===== EXERCISE MATERIAL
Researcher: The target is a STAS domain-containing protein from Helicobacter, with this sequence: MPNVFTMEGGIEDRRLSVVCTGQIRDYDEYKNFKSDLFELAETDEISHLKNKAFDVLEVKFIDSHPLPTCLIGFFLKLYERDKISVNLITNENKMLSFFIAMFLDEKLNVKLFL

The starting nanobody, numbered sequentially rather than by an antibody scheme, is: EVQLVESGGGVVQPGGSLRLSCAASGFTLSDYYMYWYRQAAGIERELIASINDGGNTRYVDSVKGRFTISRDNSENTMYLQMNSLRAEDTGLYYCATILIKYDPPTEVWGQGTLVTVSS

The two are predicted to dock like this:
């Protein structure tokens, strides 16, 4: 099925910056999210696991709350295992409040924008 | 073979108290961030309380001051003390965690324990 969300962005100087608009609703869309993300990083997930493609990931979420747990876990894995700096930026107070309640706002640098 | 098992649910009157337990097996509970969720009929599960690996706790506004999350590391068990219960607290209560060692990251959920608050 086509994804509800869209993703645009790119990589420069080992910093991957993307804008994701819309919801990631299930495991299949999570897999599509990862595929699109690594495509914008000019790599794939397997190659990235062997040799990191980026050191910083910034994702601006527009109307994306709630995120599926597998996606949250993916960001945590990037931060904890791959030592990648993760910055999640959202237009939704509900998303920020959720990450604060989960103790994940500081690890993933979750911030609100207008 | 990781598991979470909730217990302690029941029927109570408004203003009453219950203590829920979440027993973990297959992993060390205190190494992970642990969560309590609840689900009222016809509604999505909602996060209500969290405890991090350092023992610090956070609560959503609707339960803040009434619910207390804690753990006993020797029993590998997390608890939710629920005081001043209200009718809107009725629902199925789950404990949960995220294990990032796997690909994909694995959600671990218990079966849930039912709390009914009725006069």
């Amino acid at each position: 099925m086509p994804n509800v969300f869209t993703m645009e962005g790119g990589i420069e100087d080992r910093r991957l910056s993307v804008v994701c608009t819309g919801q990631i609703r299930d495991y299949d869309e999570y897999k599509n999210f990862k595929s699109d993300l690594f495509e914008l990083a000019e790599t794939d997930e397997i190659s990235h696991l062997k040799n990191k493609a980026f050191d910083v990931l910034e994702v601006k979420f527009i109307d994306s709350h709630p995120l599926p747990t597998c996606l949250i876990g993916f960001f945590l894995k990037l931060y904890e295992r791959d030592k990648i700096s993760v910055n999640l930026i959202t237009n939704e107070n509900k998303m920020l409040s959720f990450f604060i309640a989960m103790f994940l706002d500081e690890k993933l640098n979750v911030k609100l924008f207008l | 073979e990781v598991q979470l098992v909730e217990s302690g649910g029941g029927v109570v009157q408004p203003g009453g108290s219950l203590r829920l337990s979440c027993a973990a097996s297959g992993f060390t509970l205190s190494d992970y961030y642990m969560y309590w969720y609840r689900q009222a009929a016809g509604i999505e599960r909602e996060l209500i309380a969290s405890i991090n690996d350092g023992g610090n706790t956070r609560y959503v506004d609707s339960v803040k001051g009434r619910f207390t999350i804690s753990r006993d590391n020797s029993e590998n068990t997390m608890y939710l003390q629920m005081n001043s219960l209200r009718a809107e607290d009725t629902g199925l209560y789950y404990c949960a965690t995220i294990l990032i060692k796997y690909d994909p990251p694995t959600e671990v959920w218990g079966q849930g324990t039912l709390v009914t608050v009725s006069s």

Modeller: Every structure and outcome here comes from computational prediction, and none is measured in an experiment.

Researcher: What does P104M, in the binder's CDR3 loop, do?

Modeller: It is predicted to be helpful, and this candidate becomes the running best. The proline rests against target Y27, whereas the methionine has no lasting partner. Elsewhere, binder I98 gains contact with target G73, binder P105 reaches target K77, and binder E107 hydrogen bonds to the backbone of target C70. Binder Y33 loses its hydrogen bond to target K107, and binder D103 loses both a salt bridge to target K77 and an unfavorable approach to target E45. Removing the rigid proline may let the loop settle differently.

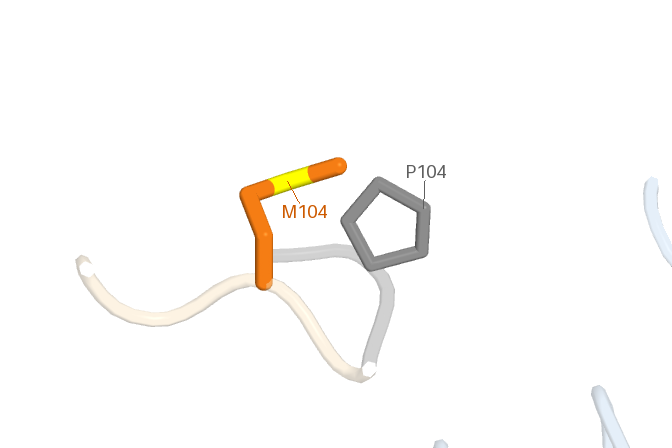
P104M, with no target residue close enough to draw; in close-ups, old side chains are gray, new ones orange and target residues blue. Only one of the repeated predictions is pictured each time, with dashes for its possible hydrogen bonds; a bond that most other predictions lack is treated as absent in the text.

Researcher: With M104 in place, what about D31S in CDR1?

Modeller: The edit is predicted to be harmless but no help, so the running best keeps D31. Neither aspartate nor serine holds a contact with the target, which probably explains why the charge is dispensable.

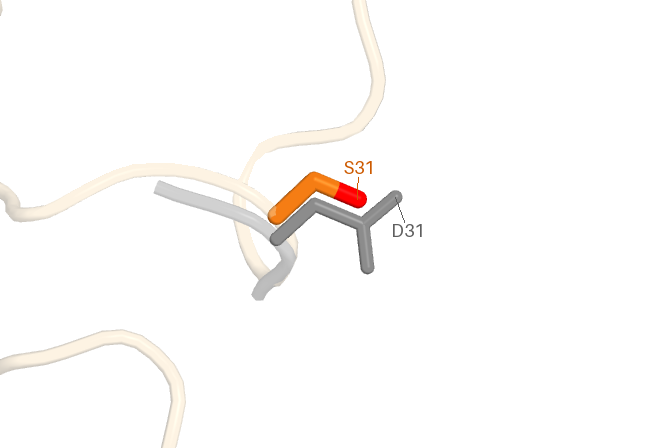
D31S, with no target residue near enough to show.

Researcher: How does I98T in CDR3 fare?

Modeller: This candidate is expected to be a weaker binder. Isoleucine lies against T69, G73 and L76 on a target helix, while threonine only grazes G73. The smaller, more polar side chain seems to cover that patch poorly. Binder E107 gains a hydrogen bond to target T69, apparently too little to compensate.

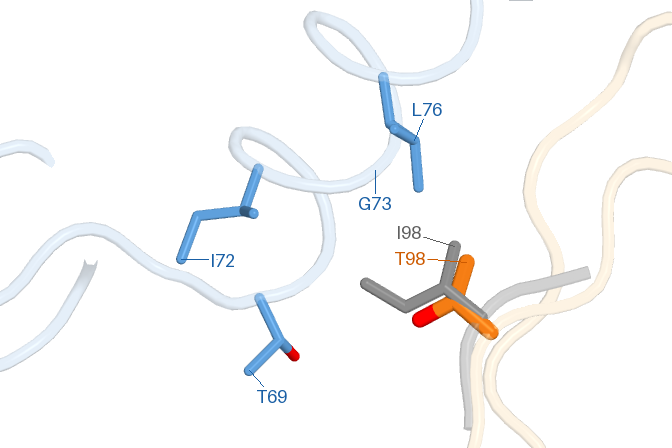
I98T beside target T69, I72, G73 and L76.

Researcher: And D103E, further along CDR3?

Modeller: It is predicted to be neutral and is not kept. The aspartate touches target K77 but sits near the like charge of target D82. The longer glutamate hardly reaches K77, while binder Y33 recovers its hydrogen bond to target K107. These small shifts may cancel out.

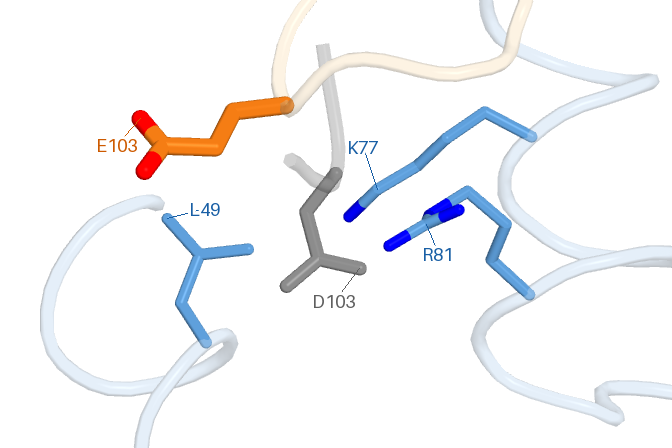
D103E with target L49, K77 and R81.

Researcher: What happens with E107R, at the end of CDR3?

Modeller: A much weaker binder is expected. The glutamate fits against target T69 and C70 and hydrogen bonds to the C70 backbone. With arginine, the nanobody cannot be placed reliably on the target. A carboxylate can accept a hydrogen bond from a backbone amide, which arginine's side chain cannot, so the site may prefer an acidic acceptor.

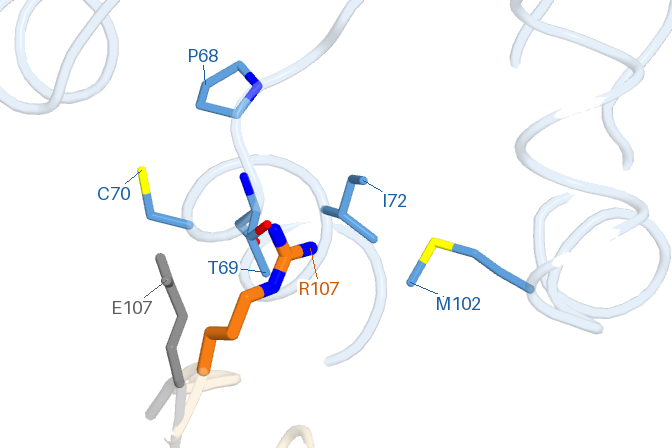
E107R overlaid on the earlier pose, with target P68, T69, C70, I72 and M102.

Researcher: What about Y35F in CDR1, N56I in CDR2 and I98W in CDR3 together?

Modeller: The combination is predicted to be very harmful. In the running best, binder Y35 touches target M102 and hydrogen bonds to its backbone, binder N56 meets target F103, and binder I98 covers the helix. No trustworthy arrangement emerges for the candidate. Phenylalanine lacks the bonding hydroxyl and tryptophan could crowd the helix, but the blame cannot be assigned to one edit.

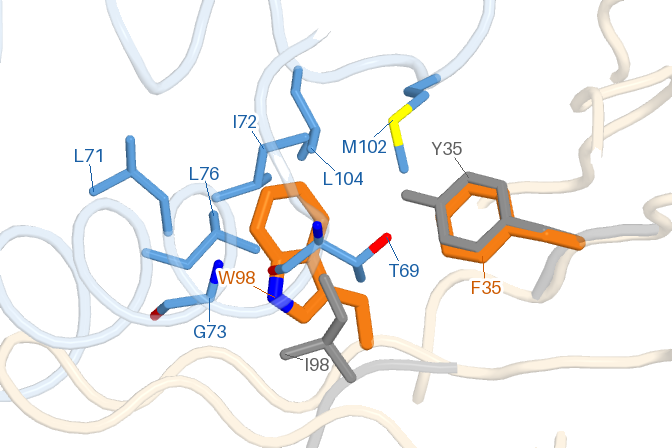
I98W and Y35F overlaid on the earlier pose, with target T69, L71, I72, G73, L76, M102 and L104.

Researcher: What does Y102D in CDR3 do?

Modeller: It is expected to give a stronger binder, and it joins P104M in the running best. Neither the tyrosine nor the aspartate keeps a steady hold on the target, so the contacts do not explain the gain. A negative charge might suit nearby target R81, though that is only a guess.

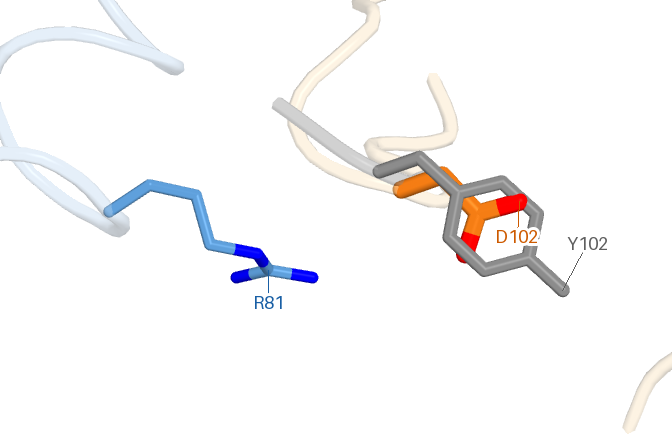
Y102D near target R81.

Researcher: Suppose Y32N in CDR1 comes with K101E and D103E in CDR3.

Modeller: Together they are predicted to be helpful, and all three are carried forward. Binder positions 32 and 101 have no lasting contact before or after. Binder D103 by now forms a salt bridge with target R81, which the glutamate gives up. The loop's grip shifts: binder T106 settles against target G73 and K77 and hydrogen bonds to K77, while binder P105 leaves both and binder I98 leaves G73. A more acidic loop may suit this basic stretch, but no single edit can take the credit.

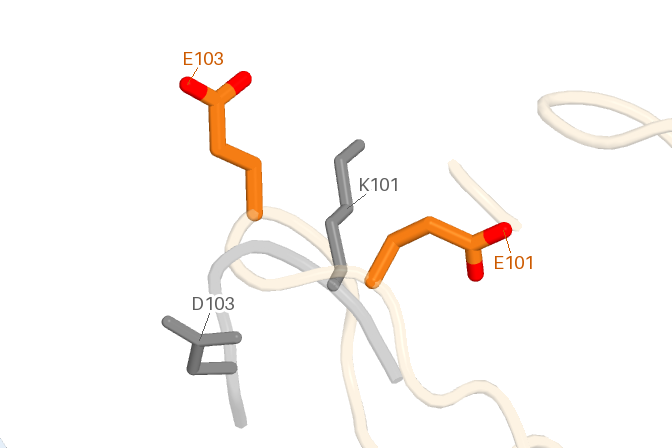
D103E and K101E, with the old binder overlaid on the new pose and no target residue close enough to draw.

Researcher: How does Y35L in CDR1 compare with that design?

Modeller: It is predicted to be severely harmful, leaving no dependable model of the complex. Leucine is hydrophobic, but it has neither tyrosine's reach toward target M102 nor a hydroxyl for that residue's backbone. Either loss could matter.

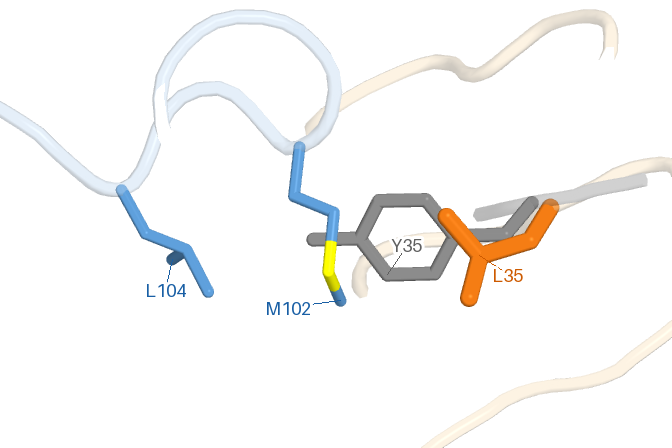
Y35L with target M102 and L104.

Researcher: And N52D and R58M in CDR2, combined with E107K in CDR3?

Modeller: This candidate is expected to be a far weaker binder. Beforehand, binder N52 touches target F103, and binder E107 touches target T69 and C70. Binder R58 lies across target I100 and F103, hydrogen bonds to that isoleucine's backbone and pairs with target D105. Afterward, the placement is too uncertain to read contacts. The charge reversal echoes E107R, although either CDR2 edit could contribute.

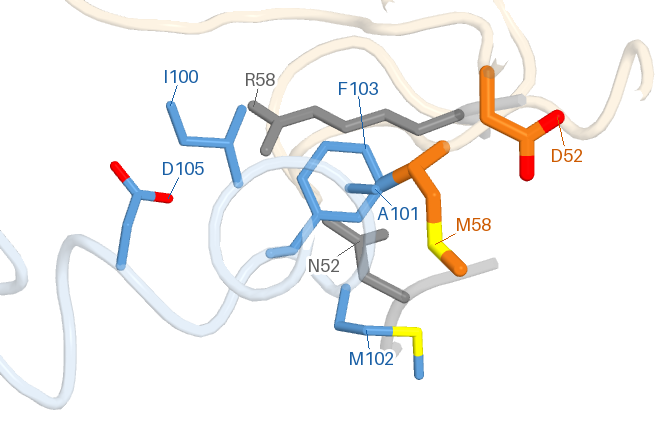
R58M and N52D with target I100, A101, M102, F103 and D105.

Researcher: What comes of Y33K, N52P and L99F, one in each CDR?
==========
- **TASK DETAILS**:
All lines above from the line with "I98W and Y35F" through the line with "Researcher: What does Y102D in CDR3 do?", both included, are to be set down exactly, with nothing else.

- **FINAL ANSWER**:
I98W and Y35F overlaid on the earlier pose, with target T69, L71, I72, G73, L76, M102 and L104.

Researcher: What does Y102D in CDR3 do?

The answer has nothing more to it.